→ EXERCISE GOAL:
In the entries below, find the lines that contain the word "loss" and copy them.

→ Data extracted from a collection:
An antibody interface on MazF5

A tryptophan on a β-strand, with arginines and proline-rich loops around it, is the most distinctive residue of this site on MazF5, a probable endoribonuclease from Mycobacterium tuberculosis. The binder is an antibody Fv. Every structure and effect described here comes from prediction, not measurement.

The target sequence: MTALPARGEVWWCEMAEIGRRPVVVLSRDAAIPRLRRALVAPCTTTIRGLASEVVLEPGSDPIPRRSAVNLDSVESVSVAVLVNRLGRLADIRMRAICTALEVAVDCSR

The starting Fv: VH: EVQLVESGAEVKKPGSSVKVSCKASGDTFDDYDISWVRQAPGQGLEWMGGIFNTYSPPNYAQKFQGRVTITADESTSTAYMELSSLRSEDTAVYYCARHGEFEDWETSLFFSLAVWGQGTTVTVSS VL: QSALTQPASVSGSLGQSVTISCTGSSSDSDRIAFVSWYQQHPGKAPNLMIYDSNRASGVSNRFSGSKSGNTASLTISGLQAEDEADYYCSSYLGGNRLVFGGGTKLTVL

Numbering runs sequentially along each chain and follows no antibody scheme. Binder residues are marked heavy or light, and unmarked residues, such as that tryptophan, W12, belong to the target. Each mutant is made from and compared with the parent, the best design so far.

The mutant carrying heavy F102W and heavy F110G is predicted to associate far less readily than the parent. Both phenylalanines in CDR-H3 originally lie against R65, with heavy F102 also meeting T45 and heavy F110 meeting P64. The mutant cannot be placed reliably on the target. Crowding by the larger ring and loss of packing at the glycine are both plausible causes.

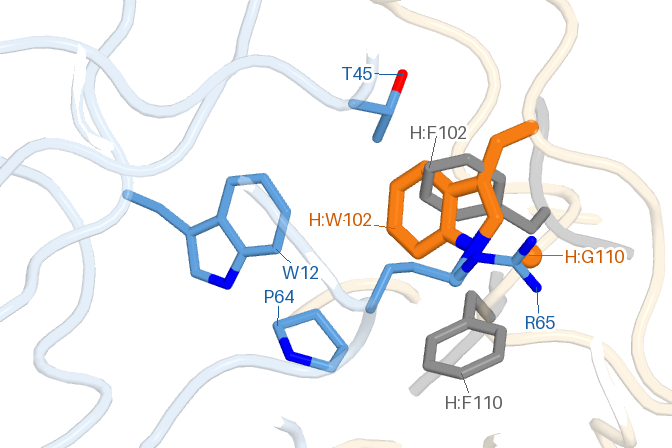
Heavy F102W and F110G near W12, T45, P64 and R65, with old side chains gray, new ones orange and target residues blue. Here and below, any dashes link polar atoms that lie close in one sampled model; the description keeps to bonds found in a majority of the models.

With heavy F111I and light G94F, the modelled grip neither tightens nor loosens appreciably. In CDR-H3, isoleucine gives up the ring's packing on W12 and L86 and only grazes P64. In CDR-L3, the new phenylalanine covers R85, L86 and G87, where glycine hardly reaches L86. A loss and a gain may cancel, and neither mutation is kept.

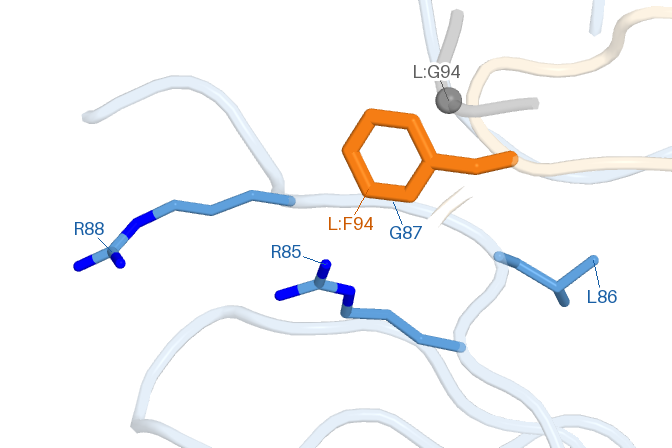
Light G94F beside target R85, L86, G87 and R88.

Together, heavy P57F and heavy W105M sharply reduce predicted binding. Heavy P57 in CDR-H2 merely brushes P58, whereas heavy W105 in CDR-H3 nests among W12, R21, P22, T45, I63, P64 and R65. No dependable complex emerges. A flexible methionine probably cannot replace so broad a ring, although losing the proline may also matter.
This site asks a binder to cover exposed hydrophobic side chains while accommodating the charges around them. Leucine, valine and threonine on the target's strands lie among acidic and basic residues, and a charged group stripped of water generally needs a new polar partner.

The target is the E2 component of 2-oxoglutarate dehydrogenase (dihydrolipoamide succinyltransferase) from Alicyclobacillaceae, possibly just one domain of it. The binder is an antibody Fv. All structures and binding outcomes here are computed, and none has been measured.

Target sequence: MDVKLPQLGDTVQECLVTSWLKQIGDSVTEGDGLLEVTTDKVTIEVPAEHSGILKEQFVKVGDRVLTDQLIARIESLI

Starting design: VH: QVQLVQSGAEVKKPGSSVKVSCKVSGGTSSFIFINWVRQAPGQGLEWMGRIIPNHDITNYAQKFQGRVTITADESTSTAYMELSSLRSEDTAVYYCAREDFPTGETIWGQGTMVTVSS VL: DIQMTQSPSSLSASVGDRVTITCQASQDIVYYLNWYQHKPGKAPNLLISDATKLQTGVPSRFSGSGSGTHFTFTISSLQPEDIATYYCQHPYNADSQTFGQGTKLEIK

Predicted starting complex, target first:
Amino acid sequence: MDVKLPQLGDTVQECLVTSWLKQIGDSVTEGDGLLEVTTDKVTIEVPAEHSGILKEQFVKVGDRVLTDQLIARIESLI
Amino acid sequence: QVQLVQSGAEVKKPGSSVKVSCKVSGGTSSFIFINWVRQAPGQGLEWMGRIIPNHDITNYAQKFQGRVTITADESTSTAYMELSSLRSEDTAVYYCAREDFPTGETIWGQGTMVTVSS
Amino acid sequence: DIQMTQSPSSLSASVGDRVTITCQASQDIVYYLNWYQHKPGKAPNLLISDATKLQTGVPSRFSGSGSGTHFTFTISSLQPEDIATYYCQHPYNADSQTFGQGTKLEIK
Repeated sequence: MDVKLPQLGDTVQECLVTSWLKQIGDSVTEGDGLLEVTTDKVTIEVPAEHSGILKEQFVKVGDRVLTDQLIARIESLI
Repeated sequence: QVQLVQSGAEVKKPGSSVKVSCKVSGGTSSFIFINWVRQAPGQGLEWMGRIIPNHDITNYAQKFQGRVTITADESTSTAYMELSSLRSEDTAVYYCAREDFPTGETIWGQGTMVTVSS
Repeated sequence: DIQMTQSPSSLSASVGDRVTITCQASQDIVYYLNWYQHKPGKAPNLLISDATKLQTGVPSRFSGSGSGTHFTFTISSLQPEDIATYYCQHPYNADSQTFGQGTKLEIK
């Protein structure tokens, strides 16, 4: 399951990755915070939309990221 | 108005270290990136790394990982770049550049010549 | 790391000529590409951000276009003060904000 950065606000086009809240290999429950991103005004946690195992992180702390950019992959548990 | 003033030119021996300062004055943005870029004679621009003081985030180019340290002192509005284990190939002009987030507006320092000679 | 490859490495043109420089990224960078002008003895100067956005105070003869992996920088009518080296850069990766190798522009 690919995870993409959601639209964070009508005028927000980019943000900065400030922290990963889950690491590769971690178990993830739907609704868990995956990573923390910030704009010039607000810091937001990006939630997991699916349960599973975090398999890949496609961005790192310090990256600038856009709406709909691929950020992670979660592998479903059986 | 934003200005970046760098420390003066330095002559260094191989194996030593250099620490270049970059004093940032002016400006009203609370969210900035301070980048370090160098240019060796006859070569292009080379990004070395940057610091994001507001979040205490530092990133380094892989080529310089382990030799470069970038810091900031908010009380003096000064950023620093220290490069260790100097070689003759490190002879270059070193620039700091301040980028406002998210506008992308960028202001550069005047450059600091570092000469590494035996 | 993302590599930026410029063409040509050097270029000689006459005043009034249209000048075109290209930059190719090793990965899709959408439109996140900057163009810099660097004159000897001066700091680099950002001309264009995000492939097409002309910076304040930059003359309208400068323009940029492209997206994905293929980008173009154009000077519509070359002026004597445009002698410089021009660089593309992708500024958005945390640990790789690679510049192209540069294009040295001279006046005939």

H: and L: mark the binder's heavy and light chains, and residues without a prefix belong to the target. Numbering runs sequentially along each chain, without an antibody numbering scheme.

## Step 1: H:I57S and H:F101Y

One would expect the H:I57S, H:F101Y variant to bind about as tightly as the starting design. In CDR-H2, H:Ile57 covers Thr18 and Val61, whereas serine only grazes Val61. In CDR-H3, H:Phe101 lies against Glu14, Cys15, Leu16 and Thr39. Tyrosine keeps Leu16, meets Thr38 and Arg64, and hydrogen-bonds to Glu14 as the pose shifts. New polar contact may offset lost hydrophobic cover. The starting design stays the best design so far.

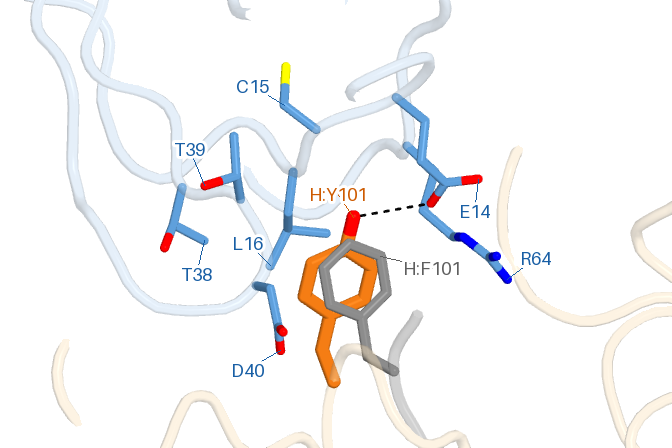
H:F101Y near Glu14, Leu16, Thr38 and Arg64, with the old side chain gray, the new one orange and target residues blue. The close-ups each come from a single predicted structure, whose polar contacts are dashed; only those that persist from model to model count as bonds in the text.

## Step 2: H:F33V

→ RESPONSE AREA:
The mutant carrying heavy F102W and heavy F110G is predicted to associate far less readily than the parent. Both phenylalanines in CDR-H3 originally lie against R65, with heavy F102 also meeting T45 and heavy F110 meeting P64. The mutant cannot be placed reliably on the target. Crowding by the larger ring and loss of packing at the glycine are both plausible causes.
With heavy F111I and light G94F, the modelled grip neither tightens nor loosens appreciably. In CDR-H3, isoleucine gives up the ring's packing on W12 and L86 and only grazes P64. In CDR-L3, the new phenylalanine covers R85, L86 and G87, where glycine hardly reaches L86. A loss and a gain may cancel, and neither mutation is kept.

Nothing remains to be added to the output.